Schönberger and Ramge’s overly rosy view of Big Data potential may blind them to how it can be abused to create Big Brothers. User awareness of what data a service is tracking does not preclude this. They underestimate the education of users to beware of scams, much less the robotizing effect of being funneled deeper into existing preferences, while information outside them is withheld.
But Schönberger and Ramge are aware of the dangers of data monopolies. Facebook and Google eat 90% of all on-line advertising because ads are targeted and viewers can click through to place orders. They’ve been described as too necessary to fail. The authors propose requiring dominant AI services to give data to others that can also use it. They toy with taxing robots or taxing data, assets where “the real value lies.” Is that enough? Being market focused, they largely ignore abuse of AI by natural monopolies like government agencies, or by captive services like health care and education.

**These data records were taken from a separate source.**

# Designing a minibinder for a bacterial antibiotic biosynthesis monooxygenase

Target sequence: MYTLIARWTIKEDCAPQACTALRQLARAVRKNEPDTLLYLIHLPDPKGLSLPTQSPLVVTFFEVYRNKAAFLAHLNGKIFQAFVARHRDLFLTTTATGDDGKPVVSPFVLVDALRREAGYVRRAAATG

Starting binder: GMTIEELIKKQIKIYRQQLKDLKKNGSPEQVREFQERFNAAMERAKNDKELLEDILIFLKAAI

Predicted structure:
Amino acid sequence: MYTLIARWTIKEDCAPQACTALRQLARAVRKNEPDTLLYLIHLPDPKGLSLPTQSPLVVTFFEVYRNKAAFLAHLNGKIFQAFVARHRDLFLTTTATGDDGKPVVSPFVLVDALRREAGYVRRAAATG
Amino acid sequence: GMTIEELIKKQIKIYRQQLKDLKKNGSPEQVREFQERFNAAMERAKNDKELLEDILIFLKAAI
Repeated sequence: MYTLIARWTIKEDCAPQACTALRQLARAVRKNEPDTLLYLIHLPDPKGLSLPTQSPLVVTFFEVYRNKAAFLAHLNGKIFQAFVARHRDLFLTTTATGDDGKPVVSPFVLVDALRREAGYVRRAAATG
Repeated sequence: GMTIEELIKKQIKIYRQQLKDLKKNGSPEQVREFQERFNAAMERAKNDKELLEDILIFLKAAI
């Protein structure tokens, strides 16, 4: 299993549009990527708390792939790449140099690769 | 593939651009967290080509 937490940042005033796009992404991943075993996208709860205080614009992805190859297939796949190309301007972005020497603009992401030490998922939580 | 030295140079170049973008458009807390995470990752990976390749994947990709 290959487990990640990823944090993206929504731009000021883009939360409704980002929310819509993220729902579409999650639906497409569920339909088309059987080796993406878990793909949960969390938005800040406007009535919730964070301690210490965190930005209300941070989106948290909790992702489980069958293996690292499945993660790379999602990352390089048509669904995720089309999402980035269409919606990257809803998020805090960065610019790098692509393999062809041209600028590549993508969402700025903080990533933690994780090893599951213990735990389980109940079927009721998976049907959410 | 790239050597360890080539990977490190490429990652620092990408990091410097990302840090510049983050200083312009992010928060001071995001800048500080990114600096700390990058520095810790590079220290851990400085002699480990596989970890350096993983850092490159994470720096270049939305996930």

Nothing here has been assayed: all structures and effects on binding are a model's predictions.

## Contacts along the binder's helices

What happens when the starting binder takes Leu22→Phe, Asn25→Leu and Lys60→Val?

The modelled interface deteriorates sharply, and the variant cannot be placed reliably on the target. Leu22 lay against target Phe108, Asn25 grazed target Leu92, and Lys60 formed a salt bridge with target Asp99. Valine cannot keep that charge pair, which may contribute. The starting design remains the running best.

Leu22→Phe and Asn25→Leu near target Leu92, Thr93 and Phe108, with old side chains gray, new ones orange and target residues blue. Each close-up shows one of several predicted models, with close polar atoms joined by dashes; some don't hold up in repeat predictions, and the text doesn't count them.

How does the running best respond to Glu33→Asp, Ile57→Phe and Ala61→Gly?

I did not find what I was hoping for in Reinventing Capitalism. Can Big Data help us balance multiple objectives when environmental issues must take priority? If Big Data can help match people on teams, it can be trained to help match what we can do to the regenerative needs of a local environment – or can it?
Schönberger and Ramge have mixed ideas about the future of employment when Big Data is widely deployed. They see pattern matching already being used to better match people with work to be done. Matching employees with employers may devalue the role of pay in job selection because if people really enjoy what they do and who they work with, salary is a secondary consideration – as long as it is adequate.
However, masses of people excluded from any meaningful work is a strong possibility, so Guaranteed Basic Income is apt to become a necessary public policy. Funding it might require new thinking about a different economic system because with the present system it would eat the majority of today’s government budget.
Schönberger and Ramge end upbeat. The job of AI and Big Data is to let humans be human, not to prod us into mindless consumption or trick us into pseudo rational living. They do provoke thought, so perhaps they can provoke themselves into thinking more broadly and deeply on how we can overcome downsides to get from here to a dimply perceived there. This reviewer certainly empathizes with that challenge.